With some trepidation I’ve dived into the century. So I am a latecomer while most anyone reading these words—you, that is—presumably is anything but.
While I spend many of my waking hours with screen and keyboard—the accoutrements of my day job—I spent years eschewing the entanglement of social media. I even resisted cell phones—still do, though I have one, issued by my employer, that goes frequently uncharged. It has not been fear of the technology, per se, that has kept me so disconnected, but a conscious, deliberate, and perhaps just a smidgeon self-righteous lifestyle choice.
But I’ve spent more than a decade writing a science fiction trilogy—a fictional construct of more-or-less linear narrative—with an already completed novel sitting idle on my hard drive the while. So when I finally decided to e-publish the earlier one while editing the later, it became clear—and my trusted advisors so advised me—that I would have to take a deep breath and plunge into the icy river of the modern world.
Question: can one drown in virtual water?
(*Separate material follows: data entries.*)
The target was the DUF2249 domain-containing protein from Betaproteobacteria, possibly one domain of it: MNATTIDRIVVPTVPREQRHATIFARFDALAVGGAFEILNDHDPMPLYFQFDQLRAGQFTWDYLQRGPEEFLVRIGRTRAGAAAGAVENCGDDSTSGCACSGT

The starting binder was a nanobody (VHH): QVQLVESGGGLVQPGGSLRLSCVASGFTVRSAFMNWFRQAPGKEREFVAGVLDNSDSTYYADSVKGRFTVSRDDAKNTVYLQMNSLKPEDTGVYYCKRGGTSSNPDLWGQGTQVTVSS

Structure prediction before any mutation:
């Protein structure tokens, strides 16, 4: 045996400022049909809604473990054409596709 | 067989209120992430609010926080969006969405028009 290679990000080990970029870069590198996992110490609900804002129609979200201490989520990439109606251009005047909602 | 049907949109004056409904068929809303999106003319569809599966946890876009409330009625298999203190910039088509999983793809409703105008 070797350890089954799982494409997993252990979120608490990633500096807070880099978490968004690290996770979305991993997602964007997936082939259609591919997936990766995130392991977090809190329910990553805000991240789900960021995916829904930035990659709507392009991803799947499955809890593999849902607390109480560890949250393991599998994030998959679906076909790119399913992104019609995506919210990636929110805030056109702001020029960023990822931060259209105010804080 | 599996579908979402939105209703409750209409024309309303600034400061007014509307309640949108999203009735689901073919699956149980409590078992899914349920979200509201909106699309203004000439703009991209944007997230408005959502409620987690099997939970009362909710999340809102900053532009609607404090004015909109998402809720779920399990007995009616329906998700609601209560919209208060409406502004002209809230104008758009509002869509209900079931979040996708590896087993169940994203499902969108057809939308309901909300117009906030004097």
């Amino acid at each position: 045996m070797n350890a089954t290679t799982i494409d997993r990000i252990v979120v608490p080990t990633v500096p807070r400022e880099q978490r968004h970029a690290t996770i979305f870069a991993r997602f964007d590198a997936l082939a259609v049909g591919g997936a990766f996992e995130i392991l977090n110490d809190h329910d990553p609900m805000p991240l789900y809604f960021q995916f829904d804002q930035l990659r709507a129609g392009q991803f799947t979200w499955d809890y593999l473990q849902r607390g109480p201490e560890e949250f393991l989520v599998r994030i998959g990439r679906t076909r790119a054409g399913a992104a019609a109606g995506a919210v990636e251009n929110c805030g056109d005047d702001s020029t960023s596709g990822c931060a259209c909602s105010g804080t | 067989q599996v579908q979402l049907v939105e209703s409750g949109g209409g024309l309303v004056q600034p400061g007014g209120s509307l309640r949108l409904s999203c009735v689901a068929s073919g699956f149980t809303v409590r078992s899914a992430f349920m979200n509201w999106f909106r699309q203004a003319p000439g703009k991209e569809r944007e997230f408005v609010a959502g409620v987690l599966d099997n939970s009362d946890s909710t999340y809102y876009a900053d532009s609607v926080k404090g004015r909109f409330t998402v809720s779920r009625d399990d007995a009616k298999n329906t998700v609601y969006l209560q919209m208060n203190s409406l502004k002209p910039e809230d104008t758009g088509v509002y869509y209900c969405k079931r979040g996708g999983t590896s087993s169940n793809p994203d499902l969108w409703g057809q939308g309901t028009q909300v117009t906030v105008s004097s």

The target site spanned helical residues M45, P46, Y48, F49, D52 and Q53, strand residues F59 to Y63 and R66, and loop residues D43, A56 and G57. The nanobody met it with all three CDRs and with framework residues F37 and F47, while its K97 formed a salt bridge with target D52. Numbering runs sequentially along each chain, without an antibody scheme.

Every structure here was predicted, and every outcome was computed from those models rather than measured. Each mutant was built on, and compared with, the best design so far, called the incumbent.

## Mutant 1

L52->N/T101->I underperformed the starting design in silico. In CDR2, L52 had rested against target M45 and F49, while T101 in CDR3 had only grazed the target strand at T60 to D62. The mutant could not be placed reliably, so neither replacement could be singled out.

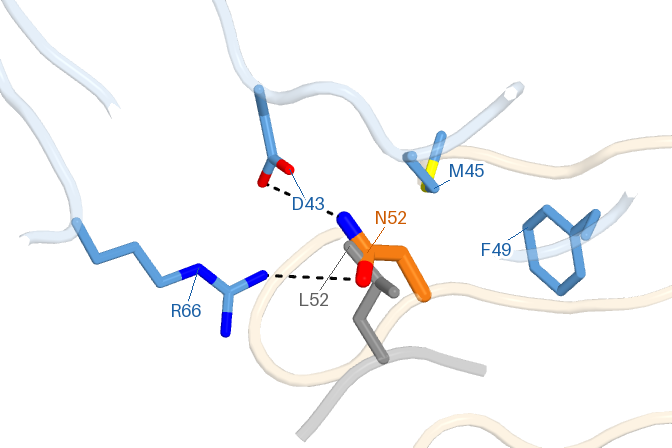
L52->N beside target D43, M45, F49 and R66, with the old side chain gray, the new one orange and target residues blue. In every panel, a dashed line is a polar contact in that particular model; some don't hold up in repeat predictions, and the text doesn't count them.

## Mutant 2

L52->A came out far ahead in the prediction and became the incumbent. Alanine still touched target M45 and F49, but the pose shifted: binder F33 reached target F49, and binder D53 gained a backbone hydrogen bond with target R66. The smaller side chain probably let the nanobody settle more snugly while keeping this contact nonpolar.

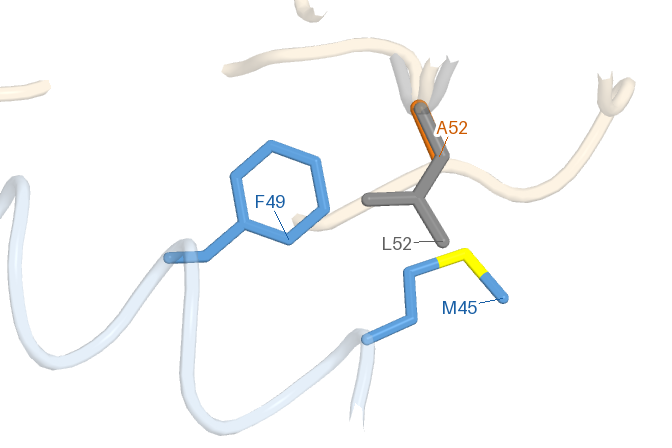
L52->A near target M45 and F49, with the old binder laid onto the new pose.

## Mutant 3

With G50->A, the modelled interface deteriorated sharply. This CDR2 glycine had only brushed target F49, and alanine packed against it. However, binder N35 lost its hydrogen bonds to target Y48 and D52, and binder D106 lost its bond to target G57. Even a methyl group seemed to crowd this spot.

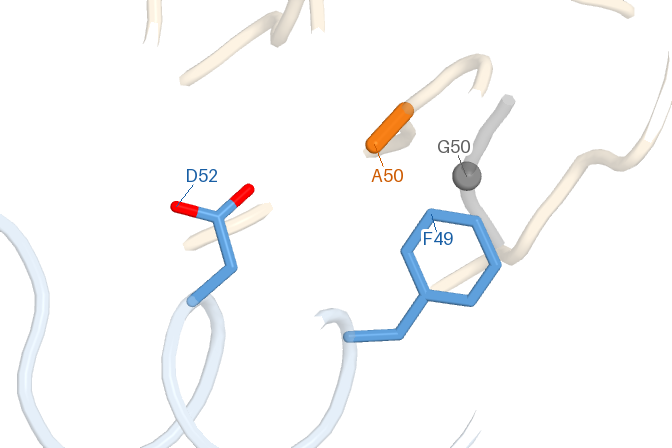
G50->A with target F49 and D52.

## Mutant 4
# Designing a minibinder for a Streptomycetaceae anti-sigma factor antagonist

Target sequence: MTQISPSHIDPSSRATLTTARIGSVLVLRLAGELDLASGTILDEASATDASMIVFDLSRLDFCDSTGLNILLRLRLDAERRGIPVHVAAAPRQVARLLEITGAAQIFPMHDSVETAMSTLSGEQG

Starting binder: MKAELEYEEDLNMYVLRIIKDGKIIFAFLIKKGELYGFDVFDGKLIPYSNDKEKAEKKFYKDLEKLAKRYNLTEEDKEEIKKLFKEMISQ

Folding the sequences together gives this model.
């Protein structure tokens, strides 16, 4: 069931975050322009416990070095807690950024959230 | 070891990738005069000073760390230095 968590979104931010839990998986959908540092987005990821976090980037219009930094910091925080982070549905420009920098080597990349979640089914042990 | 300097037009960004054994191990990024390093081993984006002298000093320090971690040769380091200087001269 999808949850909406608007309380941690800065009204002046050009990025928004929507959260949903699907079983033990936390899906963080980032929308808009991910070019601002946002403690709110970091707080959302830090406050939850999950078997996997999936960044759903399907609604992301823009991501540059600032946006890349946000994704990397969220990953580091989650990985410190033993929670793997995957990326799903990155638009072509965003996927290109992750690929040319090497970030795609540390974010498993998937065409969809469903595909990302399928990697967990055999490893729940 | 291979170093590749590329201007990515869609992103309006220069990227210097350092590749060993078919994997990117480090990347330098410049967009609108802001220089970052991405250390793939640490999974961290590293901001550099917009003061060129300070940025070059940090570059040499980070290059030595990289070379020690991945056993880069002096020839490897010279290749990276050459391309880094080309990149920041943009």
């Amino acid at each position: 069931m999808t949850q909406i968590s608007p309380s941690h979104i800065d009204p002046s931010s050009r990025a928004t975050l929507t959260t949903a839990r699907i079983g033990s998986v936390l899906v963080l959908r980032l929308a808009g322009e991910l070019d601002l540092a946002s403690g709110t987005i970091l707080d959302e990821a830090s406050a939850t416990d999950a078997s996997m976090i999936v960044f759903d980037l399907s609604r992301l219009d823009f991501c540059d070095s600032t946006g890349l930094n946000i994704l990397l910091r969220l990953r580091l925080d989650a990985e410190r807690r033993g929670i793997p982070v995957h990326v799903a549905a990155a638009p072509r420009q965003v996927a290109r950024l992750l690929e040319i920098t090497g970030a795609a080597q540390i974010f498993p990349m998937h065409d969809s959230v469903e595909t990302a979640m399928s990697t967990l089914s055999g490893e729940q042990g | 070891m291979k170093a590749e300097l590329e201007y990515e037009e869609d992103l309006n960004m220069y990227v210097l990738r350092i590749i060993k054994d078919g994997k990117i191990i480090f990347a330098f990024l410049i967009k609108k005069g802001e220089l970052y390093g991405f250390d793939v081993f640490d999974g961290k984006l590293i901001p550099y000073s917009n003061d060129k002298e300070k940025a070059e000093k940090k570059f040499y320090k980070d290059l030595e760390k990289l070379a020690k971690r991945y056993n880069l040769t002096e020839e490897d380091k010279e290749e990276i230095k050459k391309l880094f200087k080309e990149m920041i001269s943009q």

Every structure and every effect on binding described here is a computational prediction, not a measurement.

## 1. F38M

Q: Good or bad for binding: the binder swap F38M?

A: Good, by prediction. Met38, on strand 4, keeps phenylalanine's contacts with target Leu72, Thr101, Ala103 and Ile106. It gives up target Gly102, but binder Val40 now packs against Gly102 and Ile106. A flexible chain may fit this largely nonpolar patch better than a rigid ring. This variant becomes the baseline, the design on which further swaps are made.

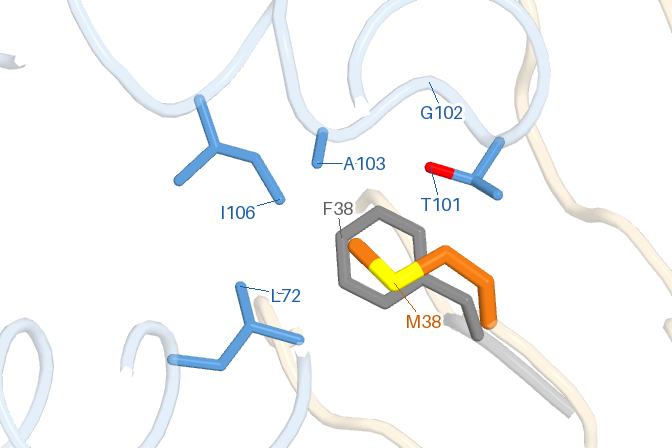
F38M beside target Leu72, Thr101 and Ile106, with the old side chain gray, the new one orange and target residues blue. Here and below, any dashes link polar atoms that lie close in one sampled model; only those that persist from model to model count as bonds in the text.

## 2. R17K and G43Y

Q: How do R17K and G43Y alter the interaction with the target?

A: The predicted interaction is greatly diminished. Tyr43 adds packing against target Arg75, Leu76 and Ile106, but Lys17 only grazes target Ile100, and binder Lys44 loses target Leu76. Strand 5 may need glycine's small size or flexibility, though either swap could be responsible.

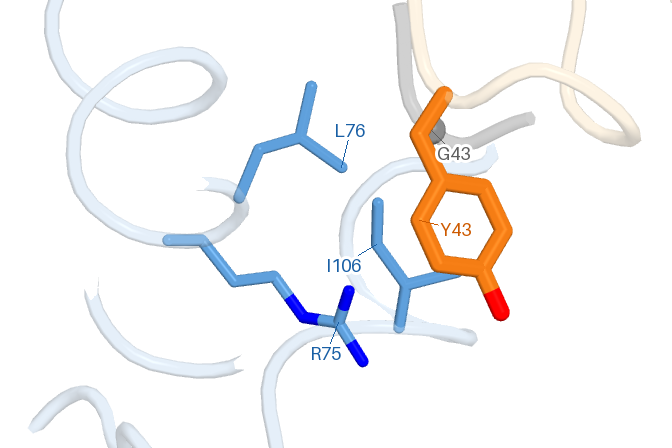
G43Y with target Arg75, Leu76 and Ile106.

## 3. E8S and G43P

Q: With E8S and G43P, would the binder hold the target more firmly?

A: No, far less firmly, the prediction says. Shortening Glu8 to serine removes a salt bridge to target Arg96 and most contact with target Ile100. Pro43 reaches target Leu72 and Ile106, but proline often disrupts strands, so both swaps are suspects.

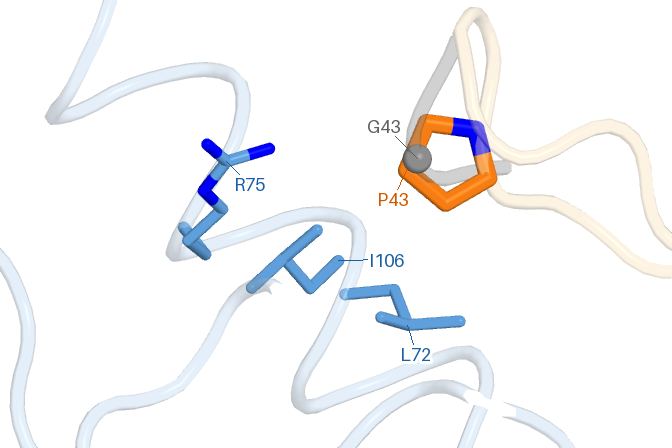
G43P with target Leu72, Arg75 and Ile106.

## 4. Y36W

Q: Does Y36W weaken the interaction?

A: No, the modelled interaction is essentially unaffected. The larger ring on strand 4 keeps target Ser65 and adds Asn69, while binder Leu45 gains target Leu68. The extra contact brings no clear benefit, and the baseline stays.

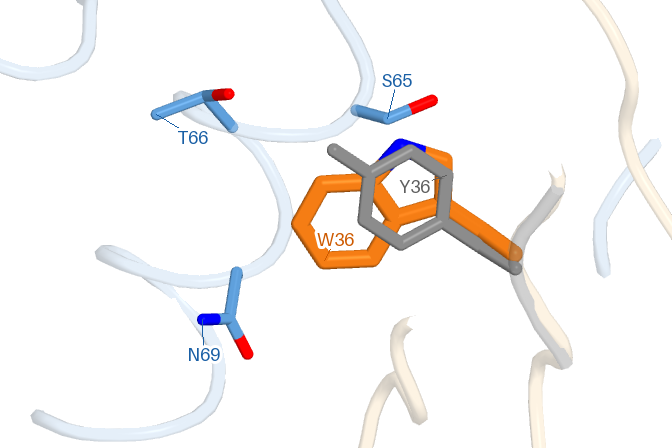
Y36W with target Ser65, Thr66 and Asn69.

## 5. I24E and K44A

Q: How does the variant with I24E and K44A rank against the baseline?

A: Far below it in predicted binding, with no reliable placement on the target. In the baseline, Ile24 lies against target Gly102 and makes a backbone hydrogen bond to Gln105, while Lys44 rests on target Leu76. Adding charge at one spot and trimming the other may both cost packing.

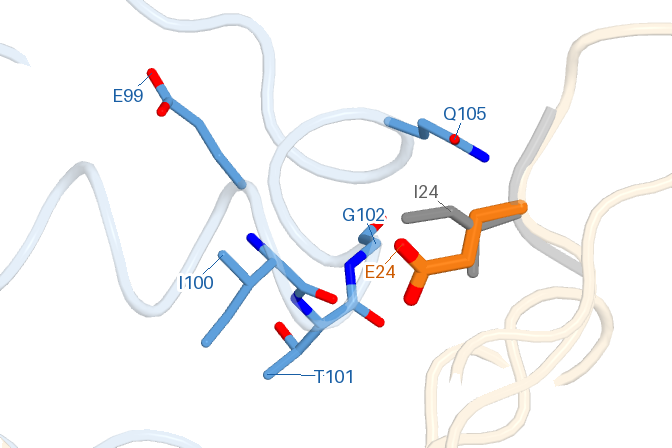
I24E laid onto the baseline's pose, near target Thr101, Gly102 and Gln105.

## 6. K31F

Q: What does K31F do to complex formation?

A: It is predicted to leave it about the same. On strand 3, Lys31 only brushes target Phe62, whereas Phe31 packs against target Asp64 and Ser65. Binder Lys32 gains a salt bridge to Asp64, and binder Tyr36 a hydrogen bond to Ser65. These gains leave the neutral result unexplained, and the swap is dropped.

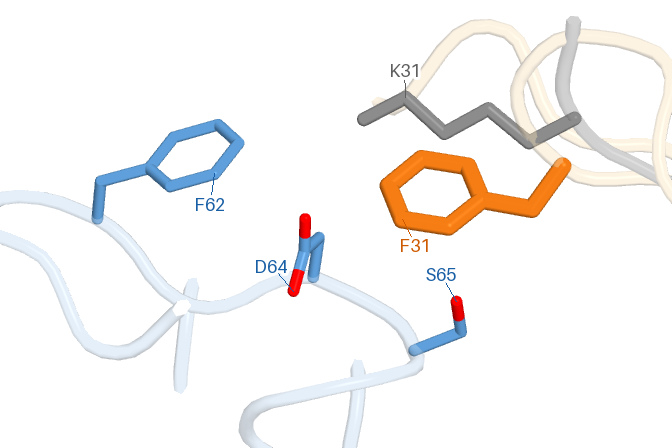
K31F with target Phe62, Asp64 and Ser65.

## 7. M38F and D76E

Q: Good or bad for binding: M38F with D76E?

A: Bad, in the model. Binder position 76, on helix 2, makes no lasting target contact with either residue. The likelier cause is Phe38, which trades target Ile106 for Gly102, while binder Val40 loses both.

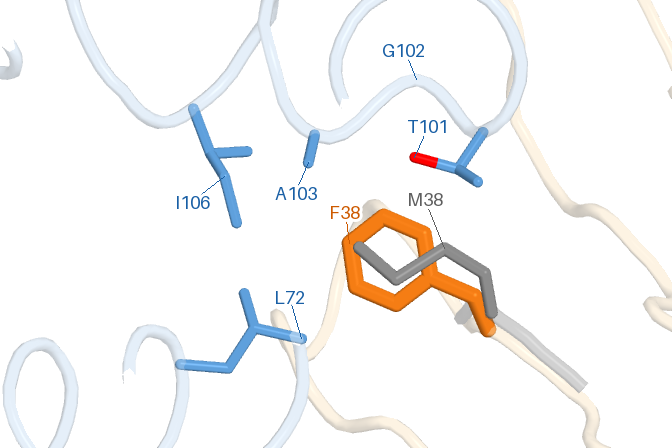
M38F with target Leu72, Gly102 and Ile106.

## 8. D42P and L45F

Here’s the thing. There’s a learning curve, no doubt. Inundation is absolute. But perhaps more daunting than the how-to-do-it challenges is the lack of linearity: the matrixlike randomness of data, platforms, threads of converse, webbed cantilevered catwalked gantries and scaffoldings like some multiplied nightmare that Dali dreamed but dared not paint. Maybe you, reading this, will laugh at my anachronistic befuddlement, but tell me: tell me, please: though you navigate this digital multidimensional (and at the same time curiously spaceless) jungle with alacrity, can you actually get your head around it? When any destination is only a click or two away, is it possible to truly take hold of the geography entire?
I break surface, spluttering. The frigid waters of now. And here’s the dichotomous allure of water: it sustains life. Submerged, we drown. Contaminants pollute it and special interests appropriate it.
Oh, yeah—and a few pure drops don’t go amiss in a smoky glass of single-malt Scotch.